Objective: We investigated whether an increased oxygen cost of contractility and/or a decreased myofibrillar efficiency contribute to oxygen wastage of stunned myocardium. Because Ca(2+)-sensitizers may increase myofibrillar Ca(2+)-sensitivity without increasing cross-bridge cycling, we also investigated whether EMD 60263 restores myofibrillar efficiency and/or the oxygen cost of contractility.
Methods: Regional fiber stress and strain were calculated from mesomyocardially implanted ultrasound crystals and left ventricular pressure in anesthetized pigs (n=18). Regional myocardial oxygen consumption (MVO(2)) was measured before contractility (end-systolic elastance, E(es)) and total myofibrillar work (stress-strain area, SSA) were determined from stress-strain relationships. Atrial pacing at three heart rates and two doses of dobutamine were used to vary SSA and E(es), respectively. After stunning (two times 10-min ischemia followed by 30-min reperfusion), measurements were repeated following infusion of saline (n=8) or EMD 60263 (1.5 mg.kg(-1) i.v., n=10). Linear regression was performed using: MVO(2)=alpha.SSA+beta.E(es)+gamma.HR(-1) (alpha(-1), myofibrillar efficiency; beta, oxygen cost of contractility; and gamma, basal metabolism/min).

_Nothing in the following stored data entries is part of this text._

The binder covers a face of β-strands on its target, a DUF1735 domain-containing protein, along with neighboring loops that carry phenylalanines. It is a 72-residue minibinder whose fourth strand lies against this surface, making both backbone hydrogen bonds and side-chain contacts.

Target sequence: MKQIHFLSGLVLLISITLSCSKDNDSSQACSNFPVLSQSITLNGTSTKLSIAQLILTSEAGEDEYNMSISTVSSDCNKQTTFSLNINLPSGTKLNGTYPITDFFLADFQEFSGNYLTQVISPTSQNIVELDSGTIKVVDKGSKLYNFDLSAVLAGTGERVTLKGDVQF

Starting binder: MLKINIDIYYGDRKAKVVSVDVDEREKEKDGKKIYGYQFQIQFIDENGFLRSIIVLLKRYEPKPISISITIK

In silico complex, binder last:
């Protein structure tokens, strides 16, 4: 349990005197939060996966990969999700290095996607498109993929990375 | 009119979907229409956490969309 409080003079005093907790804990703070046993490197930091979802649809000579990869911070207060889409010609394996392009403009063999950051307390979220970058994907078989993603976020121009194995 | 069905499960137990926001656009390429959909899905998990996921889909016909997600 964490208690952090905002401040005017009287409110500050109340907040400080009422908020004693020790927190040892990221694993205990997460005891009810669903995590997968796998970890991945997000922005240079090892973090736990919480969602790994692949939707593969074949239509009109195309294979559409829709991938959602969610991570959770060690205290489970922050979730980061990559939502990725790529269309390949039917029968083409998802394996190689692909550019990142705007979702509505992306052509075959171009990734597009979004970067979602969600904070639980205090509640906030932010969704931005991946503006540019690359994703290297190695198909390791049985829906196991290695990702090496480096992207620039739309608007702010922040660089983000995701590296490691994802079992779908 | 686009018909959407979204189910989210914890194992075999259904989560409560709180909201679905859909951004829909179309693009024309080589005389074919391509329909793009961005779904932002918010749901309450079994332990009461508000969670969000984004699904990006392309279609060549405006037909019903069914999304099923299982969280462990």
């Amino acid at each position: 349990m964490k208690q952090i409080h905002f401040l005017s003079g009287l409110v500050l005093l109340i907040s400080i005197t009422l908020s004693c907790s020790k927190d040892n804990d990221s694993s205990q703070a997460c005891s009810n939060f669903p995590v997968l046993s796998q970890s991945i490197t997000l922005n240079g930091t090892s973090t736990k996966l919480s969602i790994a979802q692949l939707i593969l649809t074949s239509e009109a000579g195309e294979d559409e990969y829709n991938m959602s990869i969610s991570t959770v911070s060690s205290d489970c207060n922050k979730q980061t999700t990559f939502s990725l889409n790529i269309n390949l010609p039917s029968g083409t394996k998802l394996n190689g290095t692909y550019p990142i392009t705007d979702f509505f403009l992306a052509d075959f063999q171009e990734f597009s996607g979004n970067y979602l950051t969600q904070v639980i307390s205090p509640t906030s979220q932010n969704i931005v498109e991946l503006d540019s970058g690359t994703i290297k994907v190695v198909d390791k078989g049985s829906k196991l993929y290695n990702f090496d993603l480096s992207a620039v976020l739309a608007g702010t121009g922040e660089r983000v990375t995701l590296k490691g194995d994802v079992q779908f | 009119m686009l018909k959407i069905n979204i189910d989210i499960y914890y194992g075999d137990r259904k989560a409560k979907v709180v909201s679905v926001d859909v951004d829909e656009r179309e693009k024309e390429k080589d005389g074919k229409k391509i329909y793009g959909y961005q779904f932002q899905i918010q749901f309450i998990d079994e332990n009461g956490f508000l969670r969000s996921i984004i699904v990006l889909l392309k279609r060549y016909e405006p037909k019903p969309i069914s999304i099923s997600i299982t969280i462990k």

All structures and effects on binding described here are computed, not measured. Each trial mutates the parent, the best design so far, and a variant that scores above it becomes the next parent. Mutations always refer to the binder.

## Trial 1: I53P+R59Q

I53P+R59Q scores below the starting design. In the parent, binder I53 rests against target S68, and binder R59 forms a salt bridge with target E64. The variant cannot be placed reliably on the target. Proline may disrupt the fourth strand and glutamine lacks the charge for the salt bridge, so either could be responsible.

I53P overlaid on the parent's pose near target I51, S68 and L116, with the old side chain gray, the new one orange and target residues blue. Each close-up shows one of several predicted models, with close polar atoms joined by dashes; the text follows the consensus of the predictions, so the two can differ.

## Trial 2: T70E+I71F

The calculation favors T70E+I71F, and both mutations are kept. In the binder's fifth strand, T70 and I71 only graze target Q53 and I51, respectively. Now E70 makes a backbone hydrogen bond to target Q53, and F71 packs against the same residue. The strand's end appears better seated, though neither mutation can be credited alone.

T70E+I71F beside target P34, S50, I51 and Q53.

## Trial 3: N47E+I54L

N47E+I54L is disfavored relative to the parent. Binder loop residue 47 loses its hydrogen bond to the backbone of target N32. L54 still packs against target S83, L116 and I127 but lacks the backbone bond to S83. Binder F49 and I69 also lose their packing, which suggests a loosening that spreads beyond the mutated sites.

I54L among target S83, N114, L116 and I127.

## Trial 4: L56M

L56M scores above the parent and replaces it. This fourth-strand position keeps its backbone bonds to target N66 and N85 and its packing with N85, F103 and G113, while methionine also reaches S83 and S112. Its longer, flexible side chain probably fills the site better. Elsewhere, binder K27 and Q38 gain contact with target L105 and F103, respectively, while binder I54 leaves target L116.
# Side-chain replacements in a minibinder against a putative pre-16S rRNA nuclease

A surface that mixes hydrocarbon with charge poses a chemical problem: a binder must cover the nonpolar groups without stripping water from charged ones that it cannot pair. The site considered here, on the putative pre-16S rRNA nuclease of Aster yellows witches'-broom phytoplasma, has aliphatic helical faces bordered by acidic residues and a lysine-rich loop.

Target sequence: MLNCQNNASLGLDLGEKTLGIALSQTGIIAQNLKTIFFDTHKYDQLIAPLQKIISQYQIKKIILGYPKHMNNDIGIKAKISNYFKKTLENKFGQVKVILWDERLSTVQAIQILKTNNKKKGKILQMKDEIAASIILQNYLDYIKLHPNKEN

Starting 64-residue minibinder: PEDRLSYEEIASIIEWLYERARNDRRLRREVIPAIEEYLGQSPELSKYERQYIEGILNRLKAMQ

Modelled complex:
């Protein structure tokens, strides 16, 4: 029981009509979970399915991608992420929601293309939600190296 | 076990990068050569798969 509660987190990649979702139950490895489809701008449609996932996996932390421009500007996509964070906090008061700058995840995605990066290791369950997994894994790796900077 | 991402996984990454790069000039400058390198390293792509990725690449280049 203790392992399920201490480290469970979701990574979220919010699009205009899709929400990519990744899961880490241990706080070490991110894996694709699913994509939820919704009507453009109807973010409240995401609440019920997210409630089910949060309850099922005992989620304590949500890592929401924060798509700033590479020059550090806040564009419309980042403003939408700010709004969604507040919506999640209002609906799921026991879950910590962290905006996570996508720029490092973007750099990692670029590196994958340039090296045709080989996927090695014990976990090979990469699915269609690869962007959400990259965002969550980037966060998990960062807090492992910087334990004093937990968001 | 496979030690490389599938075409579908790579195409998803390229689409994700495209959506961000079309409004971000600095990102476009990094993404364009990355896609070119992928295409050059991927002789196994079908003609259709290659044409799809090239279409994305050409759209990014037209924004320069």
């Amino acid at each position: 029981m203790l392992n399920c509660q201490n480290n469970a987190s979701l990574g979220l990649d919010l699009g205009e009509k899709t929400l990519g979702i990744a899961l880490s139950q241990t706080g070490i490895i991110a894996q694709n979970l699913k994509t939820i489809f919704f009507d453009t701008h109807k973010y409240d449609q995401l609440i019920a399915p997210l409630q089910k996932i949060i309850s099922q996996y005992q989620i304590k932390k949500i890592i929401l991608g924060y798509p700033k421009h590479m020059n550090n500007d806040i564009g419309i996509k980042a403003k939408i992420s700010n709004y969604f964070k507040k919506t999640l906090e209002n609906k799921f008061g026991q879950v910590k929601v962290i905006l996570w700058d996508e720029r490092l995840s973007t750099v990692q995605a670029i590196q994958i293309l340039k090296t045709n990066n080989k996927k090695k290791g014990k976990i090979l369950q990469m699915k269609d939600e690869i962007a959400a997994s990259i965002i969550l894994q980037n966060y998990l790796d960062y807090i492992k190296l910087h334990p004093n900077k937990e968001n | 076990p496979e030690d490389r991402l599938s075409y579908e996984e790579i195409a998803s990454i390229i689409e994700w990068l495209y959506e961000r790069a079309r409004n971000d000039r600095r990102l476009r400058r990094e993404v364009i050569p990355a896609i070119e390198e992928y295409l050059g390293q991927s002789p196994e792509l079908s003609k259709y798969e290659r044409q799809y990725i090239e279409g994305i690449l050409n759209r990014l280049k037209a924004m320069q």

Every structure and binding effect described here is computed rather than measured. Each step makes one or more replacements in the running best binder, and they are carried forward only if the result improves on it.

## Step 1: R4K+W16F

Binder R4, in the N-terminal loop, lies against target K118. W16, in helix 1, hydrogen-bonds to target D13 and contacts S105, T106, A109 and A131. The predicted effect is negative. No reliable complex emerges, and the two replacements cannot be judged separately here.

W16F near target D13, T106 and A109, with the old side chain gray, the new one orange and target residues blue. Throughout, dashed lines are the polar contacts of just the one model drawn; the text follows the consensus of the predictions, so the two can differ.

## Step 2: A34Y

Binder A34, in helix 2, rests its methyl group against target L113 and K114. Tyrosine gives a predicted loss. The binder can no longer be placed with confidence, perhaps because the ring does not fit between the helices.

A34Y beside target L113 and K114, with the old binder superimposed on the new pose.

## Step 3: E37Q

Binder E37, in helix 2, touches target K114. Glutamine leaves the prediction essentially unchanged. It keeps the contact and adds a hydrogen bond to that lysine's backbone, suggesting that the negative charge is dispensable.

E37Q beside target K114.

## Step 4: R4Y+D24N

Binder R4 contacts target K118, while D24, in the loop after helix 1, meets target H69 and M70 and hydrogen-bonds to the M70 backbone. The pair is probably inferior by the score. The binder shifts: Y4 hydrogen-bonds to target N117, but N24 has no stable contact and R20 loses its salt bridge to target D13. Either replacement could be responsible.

Results: Stunning decreased SSA by 57% and E(es) by 64%, without affecting MVO(2), while increasing alpha by 71% and beta by 134%, without affecting gamma. From the wasted oxygen, 72% was used for myofibrillar work and 18% for excitation-contraction coupling. EMD 60263 restored both alpha and beta.
Conclusions: Oxygen wastage in stunning is predominantly caused by a decreased myofibrillar efficiency and to a lesser extent by an increased oxygen cost of contractility. Considering that EMD 60263 reversed both causes of oxygen wastage, it is most likely that this drug increases myofibrillar Ca(2+)-sensitivity without increasing myofibrillar cross-bridge cycling.